*Extracted records*.

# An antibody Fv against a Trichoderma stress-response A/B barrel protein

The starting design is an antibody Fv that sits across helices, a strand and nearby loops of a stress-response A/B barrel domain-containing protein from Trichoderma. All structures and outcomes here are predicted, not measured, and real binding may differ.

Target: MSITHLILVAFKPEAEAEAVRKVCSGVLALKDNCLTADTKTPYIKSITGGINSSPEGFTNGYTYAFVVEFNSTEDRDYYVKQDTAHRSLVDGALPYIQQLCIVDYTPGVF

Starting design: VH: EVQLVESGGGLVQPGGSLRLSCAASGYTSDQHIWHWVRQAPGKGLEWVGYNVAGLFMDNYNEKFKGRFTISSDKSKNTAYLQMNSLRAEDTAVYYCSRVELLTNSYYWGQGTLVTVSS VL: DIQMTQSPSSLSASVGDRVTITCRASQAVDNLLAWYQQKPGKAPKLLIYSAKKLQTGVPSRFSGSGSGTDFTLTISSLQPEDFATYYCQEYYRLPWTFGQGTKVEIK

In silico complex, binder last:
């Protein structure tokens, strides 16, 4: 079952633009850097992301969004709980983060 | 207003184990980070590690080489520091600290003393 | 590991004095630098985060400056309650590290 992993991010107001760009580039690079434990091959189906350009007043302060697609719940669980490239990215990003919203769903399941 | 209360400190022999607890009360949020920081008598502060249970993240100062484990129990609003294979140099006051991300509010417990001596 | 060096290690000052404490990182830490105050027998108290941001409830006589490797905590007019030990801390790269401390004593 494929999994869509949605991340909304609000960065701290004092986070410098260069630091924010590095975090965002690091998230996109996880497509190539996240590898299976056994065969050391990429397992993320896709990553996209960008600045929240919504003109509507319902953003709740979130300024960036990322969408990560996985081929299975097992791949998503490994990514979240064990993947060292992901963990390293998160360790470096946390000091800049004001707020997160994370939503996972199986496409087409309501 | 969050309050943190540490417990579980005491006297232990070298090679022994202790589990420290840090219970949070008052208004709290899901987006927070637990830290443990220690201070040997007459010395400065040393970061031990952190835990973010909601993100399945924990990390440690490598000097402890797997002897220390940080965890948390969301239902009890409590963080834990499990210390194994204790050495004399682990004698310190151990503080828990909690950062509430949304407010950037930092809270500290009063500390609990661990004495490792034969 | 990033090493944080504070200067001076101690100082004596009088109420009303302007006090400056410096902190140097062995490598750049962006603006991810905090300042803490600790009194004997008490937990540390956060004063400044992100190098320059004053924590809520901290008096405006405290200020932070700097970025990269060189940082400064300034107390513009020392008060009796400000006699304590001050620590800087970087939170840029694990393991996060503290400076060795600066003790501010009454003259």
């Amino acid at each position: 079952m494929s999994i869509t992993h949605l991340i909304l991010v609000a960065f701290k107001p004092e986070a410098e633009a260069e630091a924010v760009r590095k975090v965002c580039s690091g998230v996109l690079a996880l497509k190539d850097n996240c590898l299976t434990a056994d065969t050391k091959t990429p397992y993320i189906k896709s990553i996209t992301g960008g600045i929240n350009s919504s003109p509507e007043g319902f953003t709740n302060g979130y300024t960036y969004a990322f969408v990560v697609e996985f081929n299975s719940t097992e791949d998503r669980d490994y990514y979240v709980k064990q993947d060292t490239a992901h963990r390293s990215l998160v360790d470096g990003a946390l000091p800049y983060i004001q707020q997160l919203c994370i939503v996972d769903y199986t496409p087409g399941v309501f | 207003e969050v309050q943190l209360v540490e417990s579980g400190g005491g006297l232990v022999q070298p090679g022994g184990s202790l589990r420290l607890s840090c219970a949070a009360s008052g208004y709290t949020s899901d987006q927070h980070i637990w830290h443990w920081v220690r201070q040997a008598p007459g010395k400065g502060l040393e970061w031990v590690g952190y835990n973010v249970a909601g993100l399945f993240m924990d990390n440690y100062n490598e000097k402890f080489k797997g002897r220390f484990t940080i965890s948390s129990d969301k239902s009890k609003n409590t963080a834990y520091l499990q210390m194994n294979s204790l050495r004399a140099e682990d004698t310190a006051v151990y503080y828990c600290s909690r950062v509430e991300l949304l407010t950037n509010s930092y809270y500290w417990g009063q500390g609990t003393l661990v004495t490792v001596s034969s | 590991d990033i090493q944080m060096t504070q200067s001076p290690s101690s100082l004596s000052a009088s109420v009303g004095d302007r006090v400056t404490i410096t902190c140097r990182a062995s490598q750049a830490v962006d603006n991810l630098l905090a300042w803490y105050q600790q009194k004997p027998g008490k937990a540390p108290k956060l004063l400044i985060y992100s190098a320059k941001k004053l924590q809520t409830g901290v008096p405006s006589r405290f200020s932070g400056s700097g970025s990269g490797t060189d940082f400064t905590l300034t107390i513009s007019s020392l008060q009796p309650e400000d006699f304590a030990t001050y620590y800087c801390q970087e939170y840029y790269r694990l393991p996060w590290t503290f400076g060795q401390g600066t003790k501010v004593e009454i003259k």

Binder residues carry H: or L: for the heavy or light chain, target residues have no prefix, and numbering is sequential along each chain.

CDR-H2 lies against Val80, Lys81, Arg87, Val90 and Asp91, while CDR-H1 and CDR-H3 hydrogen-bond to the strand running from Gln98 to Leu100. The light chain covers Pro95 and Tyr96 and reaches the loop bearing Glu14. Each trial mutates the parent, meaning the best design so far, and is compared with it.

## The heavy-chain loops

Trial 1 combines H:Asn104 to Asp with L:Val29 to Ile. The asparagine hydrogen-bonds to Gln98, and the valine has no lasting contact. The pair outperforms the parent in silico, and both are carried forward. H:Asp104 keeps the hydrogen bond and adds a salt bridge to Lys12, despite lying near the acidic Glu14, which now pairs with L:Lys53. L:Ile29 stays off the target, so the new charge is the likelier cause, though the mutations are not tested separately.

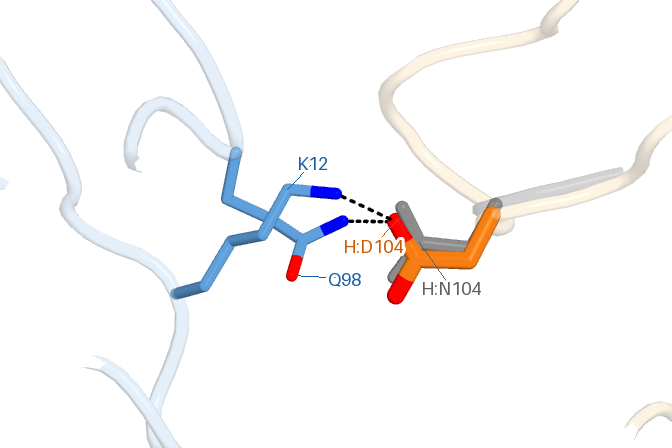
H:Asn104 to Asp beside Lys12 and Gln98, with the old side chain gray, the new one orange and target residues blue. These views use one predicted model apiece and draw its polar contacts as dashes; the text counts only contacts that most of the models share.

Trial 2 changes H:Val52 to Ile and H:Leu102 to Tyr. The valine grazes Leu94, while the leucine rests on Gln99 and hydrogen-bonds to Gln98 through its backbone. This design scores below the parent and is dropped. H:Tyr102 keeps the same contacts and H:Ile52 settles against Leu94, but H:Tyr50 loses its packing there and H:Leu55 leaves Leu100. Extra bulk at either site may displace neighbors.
---
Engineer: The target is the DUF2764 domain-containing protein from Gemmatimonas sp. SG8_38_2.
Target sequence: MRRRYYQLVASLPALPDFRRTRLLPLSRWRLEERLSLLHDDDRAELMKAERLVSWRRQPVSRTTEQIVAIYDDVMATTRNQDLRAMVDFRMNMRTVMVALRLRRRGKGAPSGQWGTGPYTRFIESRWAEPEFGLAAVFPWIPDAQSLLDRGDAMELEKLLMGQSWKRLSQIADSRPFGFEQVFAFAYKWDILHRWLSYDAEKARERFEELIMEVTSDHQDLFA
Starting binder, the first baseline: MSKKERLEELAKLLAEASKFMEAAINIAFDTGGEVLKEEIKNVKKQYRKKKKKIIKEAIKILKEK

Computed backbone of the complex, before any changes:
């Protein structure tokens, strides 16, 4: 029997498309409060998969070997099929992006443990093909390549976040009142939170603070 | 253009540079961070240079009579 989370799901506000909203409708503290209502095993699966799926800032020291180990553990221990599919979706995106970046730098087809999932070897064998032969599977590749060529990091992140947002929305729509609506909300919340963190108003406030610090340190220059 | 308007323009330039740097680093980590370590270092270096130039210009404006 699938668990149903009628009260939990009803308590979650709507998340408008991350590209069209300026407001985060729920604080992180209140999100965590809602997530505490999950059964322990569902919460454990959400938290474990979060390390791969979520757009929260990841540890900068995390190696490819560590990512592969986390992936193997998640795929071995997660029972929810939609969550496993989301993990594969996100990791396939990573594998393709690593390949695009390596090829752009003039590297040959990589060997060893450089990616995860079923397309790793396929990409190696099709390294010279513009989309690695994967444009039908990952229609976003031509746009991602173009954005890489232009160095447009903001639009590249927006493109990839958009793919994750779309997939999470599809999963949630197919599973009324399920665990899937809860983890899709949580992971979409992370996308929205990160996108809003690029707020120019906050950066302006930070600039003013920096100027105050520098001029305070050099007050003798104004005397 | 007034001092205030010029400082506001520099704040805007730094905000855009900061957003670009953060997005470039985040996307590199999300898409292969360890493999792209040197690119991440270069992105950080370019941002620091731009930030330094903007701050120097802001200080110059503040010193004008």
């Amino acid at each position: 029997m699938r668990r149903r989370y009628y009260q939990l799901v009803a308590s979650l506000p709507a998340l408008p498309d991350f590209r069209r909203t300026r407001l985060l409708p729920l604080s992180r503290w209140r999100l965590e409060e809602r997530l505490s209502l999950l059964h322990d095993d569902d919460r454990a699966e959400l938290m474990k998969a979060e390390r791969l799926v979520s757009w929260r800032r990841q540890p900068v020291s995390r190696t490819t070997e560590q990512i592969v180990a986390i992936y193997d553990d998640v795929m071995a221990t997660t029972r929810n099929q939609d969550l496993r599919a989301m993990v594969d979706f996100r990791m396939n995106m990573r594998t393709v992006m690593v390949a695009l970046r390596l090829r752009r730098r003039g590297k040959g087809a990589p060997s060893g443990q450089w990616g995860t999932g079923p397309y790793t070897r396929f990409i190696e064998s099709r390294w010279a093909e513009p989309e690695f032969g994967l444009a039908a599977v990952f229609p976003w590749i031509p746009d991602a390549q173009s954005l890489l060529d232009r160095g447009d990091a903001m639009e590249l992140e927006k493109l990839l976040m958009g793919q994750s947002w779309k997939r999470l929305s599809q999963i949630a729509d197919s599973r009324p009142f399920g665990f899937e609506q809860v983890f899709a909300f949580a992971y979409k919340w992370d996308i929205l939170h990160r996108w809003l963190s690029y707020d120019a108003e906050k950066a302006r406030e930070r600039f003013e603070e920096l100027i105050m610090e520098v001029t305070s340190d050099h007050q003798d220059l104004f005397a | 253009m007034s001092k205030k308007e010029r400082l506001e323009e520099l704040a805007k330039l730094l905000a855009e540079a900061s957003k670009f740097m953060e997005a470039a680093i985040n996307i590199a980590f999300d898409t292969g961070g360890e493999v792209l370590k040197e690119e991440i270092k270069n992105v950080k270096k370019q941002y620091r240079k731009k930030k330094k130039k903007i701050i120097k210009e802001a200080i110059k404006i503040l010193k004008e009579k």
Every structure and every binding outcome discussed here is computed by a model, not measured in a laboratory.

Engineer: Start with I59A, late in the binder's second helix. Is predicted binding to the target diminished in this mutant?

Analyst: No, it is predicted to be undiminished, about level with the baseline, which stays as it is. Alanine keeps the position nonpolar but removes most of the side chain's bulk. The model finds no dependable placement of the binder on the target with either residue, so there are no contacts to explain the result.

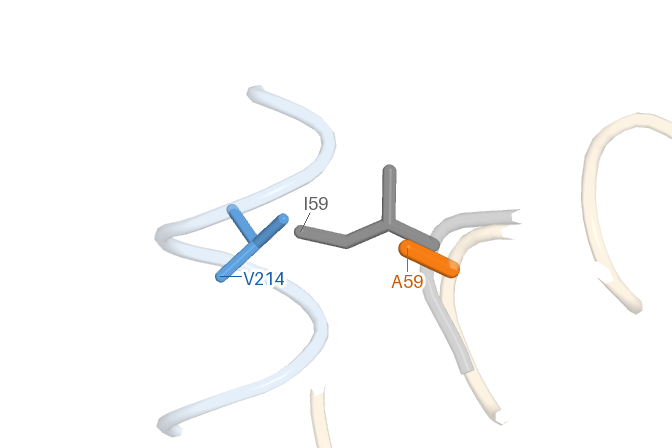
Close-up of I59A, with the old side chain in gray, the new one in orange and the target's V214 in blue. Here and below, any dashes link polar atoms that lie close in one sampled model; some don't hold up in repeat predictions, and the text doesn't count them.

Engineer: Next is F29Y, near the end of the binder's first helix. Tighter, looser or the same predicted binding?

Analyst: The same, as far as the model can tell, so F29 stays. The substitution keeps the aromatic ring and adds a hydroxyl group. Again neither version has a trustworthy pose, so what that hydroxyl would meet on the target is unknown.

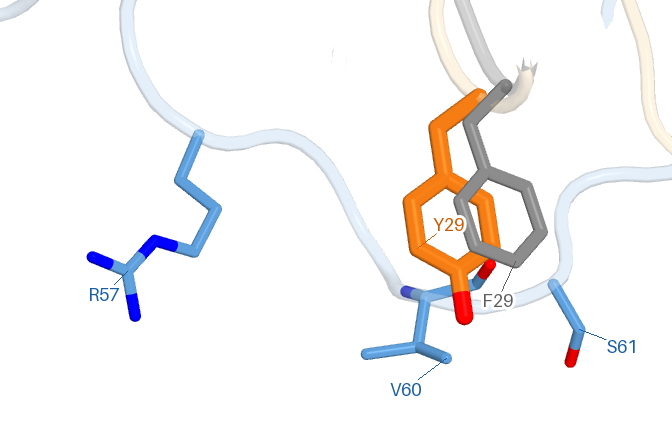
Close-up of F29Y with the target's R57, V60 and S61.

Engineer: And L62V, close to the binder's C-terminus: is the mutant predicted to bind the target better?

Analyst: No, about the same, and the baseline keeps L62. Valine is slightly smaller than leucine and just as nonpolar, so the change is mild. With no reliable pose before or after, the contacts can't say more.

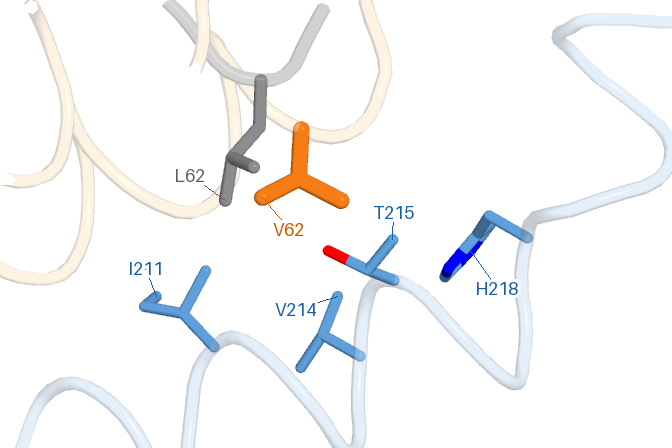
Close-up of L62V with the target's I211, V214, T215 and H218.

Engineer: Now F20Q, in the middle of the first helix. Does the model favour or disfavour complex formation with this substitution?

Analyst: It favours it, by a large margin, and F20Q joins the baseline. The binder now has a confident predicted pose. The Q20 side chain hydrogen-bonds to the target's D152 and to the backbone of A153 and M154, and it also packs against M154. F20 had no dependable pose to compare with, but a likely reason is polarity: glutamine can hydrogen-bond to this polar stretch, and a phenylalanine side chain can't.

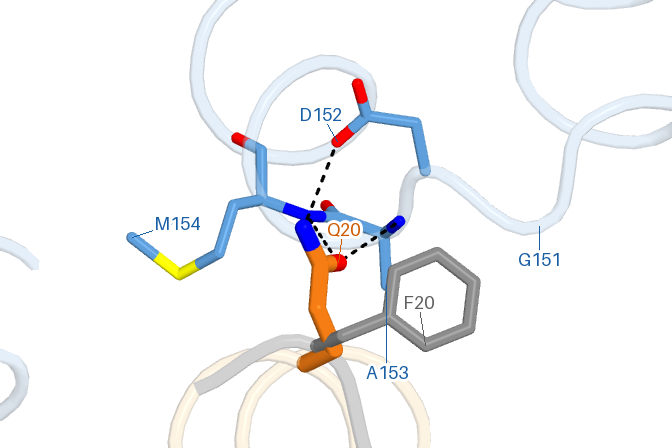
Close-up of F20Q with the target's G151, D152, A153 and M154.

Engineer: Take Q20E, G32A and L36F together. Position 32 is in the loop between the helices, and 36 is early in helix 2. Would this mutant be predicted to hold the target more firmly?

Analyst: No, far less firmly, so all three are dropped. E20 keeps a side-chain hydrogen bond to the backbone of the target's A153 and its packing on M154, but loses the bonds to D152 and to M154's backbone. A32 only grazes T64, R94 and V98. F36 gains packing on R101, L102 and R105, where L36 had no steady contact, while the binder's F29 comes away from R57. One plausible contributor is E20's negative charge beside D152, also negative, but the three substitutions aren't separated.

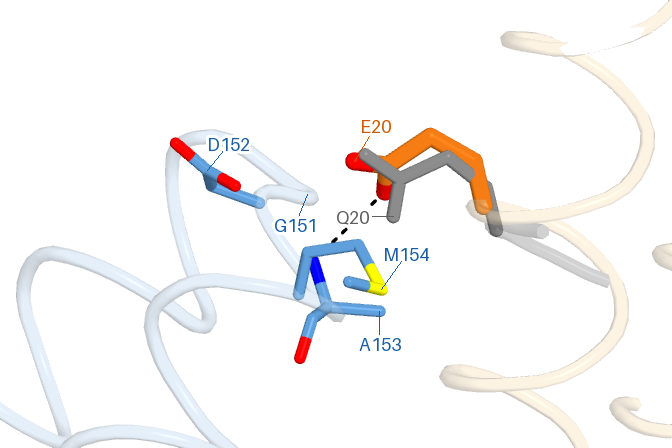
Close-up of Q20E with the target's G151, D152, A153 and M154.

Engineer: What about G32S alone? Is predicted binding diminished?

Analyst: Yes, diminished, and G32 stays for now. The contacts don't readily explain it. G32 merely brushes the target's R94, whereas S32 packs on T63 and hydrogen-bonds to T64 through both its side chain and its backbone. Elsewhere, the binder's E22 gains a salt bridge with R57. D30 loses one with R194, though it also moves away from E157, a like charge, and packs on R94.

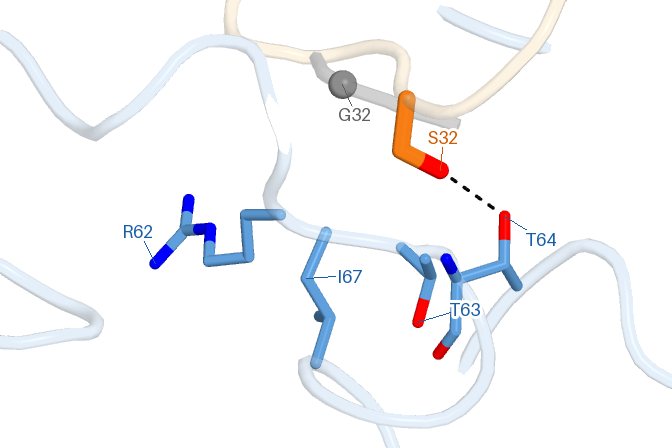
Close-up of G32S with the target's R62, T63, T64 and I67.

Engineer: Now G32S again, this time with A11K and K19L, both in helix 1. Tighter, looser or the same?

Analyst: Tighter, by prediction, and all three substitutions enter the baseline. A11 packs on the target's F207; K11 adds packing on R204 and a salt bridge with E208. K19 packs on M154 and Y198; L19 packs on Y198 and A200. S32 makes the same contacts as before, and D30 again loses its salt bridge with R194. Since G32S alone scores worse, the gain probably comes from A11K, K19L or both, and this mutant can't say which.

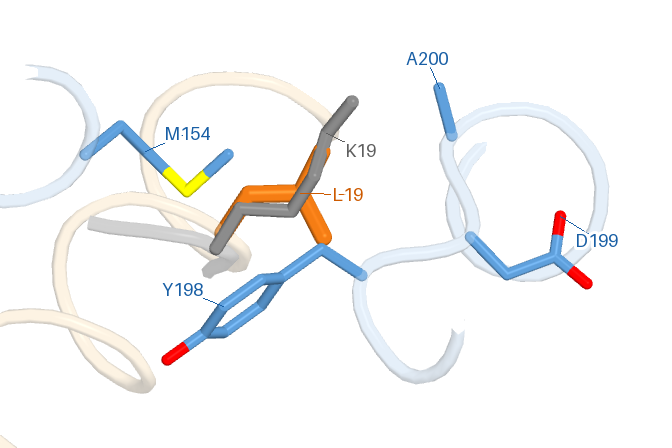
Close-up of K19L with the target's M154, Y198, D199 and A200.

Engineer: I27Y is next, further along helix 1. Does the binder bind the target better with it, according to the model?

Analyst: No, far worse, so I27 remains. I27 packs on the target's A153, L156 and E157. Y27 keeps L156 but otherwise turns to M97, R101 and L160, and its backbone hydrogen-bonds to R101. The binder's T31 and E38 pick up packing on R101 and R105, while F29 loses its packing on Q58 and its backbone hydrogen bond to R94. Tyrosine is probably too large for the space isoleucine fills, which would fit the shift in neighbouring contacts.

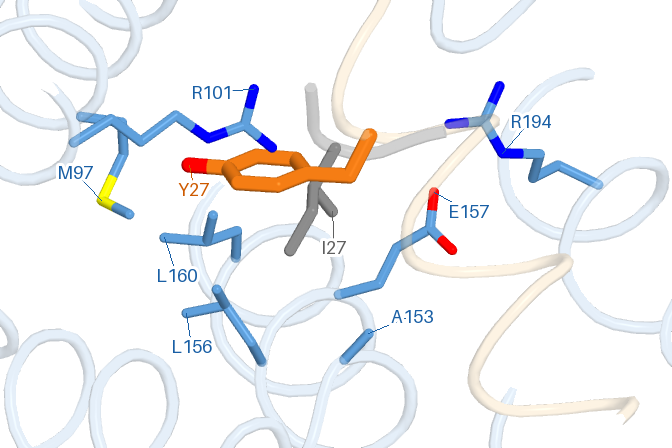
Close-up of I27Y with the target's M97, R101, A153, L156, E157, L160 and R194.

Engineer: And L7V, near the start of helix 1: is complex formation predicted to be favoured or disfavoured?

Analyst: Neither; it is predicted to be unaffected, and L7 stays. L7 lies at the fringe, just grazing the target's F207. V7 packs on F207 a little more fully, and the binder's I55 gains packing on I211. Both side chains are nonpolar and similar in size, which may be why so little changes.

*PROBLEM TO WORK ON*. Copy word for word the lines above, starting at the line containing "Analyst: No, it" and ending at the line containing "Engineer: Now F20Q, in", inclusive, with no pictures.

*OUTPUT*.
Analyst: No, it is predicted to be undiminished, about level with the baseline, which stays as it is. Alanine keeps the position nonpolar but removes most of the side chain's bulk. The model finds no dependable placement of the binder on the target with either residue, so there are no contacts to explain the result.

Close-up of I59A, with the old side chain in gray, the new one in orange and the target's V214 in blue. Here and below, any dashes link polar atoms that lie close in one sampled model; some don't hold up in repeat predictions, and the text doesn't count them.

Engineer: Next is F29Y, near the end of the binder's first helix. Tighter, looser or the same predicted binding?

Analyst: The same, as far as the model can tell, so F29 stays. The substitution keeps the aromatic ring and adds a hydroxyl group. Again neither version has a trustworthy pose, so what that hydroxyl would meet on the target is unknown.

Close-up of F29Y with the target's R57, V60 and S61.

Engineer: And L62V, close to the binder's C-terminus: is the mutant predicted to bind the target better?

Analyst: No, about the same, and the baseline keeps L62. Valine is slightly smaller than leucine and just as nonpolar, so the change is mild. With no reliable pose before or after, the contacts can't say more.

Close-up of L62V with the target's I211, V214, T215 and H218.

Engineer: Now F20Q, in the middle of the first helix. Does the model favour or disfavour complex formation with this substitution?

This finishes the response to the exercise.